A life-sized robotic dolphin could help finally put an end to animal captivity in marine parks and aquariums for good by replacing real-life animals.
U.S.-based animatronics company Edge Innovations has designed a revolutionary mechanical mammal that appears nearly as playful as the real thing, and the company hopes that the robot will soon be used in aquatic theme parks and Hollywood films in place of actual living animals.
So far, the robot can nod, swim in aquariums, and interact closely with humans. Developers claim that the mechanical creature is nearly identical to the cetacean, and could even coexist with robotic versions of predators like great white sharks or even the massive reptiles that Jurassic-era seas teemed with millions of years ago.
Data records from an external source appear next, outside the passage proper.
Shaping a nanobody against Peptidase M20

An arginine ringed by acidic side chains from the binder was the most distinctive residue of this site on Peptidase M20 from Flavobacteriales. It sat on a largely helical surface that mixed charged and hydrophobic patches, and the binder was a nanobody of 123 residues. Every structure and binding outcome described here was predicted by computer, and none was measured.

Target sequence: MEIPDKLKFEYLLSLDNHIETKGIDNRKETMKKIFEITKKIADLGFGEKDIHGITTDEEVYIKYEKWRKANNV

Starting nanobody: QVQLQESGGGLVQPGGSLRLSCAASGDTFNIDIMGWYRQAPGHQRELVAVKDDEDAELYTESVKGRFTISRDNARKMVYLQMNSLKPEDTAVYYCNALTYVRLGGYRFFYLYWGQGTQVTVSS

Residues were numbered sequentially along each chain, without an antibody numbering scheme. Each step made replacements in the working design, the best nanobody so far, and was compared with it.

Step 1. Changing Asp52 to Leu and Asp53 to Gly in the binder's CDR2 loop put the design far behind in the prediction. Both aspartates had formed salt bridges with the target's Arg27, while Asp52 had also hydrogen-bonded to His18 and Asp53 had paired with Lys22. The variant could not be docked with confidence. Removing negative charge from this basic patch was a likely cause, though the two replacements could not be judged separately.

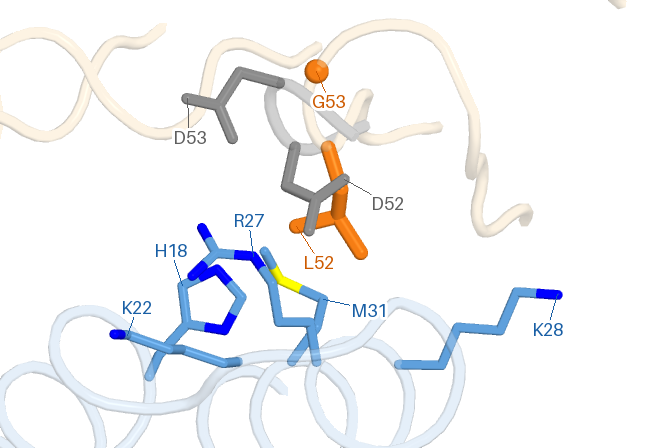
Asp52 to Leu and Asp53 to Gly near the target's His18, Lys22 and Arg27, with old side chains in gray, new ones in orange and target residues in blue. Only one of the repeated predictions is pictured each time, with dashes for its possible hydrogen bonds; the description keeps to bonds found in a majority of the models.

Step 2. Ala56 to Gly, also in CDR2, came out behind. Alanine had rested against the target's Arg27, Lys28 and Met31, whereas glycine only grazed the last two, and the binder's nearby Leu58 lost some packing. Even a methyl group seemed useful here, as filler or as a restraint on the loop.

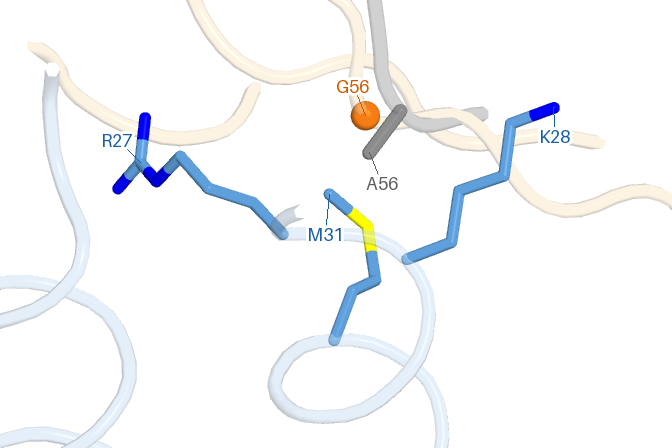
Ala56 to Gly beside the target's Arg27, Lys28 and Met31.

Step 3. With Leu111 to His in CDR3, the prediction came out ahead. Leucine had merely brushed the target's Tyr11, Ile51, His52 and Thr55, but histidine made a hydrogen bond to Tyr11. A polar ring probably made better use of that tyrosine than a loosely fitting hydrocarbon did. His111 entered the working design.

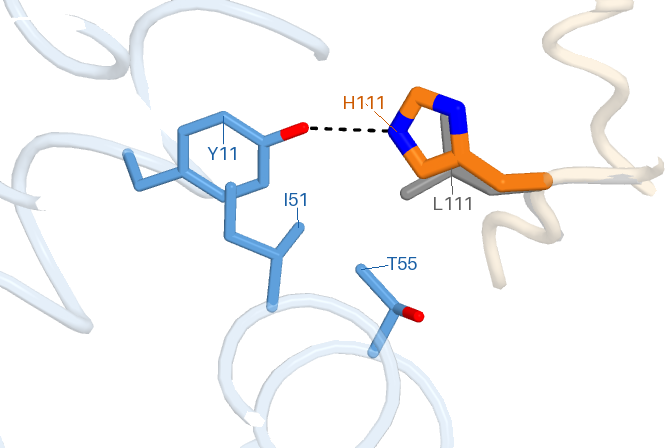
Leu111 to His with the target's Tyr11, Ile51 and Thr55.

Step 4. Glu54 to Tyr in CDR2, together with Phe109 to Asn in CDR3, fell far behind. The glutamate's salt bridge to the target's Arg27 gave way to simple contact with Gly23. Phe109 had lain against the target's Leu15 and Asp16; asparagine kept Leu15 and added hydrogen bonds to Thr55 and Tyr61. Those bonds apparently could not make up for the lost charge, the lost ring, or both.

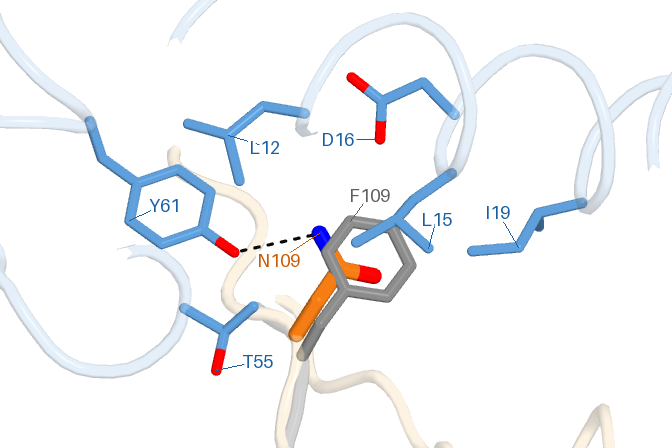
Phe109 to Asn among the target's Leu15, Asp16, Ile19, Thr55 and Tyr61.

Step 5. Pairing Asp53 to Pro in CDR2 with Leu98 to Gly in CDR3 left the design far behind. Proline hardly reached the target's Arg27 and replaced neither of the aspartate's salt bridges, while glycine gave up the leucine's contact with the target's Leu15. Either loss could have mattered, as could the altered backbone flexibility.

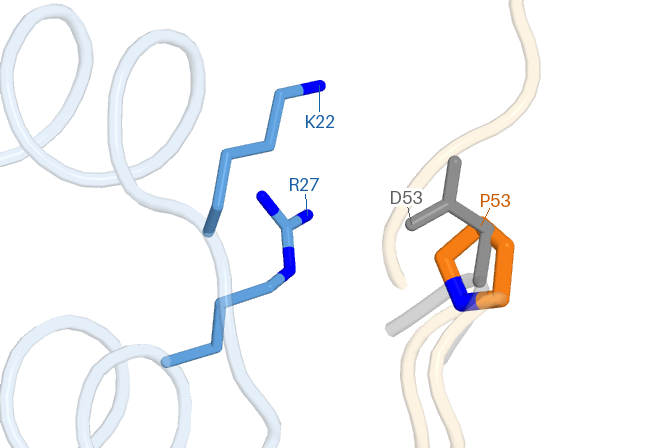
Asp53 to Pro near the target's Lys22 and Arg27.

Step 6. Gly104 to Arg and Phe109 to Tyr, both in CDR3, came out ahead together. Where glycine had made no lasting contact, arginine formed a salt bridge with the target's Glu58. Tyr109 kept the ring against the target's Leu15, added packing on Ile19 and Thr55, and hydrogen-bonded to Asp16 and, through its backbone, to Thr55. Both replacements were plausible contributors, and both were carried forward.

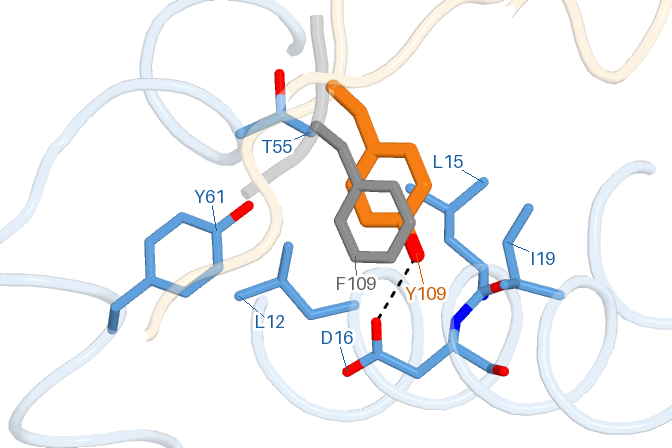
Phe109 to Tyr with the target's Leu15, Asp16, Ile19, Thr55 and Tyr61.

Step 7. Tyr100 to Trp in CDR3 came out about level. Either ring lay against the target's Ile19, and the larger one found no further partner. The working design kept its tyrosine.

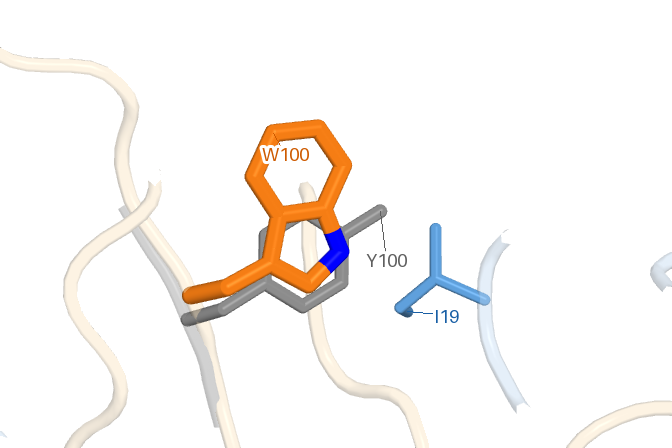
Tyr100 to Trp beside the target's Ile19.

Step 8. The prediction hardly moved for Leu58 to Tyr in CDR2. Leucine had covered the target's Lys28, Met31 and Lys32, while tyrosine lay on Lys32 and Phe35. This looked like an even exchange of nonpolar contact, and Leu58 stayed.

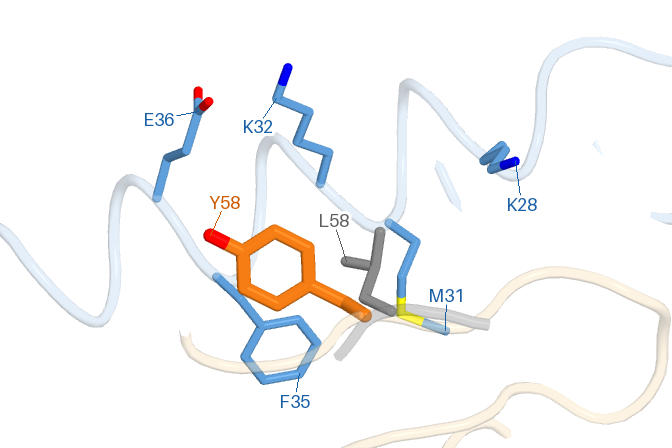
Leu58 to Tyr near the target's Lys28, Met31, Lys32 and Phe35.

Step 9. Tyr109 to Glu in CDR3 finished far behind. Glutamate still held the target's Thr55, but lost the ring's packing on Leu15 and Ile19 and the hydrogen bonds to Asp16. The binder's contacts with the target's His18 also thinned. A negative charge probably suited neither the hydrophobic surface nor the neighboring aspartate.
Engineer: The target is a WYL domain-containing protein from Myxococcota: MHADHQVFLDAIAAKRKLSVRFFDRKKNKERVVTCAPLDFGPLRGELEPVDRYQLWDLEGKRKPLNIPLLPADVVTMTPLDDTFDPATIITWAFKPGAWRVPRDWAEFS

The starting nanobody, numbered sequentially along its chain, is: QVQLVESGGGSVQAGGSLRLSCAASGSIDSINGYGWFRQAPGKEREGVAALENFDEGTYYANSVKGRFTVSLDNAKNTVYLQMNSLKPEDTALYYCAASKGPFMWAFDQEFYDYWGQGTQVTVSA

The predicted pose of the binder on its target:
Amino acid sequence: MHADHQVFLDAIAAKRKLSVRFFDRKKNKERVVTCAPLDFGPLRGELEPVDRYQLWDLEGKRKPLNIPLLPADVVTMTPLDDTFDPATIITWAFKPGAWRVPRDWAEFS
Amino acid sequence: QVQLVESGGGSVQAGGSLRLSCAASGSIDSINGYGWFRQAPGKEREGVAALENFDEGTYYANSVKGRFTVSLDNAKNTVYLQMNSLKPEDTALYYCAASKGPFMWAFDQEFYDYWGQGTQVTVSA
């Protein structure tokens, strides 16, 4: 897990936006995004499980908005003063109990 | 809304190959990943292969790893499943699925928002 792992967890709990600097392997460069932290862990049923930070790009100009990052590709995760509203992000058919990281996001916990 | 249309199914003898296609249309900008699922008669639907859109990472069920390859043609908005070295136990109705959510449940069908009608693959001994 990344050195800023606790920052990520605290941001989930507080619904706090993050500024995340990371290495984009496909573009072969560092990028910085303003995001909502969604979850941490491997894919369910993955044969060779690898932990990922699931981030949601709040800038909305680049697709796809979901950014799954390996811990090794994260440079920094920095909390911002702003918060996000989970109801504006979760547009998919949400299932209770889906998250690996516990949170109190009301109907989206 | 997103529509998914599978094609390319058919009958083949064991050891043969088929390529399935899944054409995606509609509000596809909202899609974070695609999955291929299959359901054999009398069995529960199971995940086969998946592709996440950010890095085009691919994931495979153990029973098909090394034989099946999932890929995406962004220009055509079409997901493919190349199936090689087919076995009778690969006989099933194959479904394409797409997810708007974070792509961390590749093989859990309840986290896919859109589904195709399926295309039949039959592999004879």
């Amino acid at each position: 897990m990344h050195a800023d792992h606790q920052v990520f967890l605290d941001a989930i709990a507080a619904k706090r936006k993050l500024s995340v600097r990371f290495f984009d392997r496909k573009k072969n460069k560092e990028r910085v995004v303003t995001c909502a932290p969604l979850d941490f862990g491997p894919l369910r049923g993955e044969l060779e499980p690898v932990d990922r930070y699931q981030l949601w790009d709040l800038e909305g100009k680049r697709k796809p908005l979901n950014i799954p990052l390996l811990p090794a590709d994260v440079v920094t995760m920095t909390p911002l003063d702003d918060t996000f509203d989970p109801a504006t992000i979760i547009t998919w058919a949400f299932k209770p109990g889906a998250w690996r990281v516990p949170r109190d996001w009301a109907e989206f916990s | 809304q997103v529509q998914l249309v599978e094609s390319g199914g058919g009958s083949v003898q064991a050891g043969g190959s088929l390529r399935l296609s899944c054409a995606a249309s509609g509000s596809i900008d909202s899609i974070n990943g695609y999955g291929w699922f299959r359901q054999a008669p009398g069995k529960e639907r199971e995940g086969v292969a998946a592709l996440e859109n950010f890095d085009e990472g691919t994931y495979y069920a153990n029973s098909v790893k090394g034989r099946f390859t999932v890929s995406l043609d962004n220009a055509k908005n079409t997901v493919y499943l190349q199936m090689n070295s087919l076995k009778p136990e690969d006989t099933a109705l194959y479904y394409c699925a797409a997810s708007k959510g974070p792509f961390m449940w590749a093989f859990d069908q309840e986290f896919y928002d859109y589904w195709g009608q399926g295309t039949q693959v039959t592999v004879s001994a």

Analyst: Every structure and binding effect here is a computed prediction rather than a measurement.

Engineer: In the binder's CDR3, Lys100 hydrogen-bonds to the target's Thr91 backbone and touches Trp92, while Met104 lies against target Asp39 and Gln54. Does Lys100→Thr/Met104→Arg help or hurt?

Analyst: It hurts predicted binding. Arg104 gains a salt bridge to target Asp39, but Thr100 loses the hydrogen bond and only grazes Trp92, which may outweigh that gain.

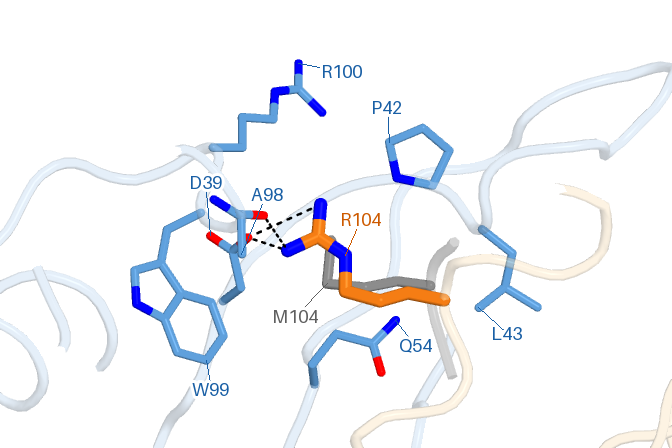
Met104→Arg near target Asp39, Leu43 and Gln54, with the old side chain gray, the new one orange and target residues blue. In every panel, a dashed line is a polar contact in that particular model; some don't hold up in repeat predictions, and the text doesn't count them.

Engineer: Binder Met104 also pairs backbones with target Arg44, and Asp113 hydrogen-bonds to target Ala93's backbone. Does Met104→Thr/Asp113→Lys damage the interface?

However, the huge difference here is that despite the large price tag of $26 million, this robotic dolphin is a truly cruelty-free alternative to the capture and confinement of live animals for the sake of entertainment at amusement parks and aquatic zoos – and it will likely prove cheaper than the real thing, too.
The robot dolphin weighs in at 550 pounds and has medical-grade silicone skin, and offers a viable alternative to the once-profitable industry of capturing, breeding, and training live animals.
“It’s surprising there are 3,000 dolphins currently in captivity to generate several billion dollars just for dolphin experiences,” Edge Industry CEO and founder Walt Conti told Reuters.
“There’s obviously an appetite to love and learn about dolphins and so we want to use that appetite and offer different ways to fall in love with the dolphin.”
In recent decades, animal rights activists and casual animal lovers alike have turned their back on marine parks that are seen as subjecting dolphins and other intelligent, self-aware creatures to inhumane acts just for the sake of human amusement.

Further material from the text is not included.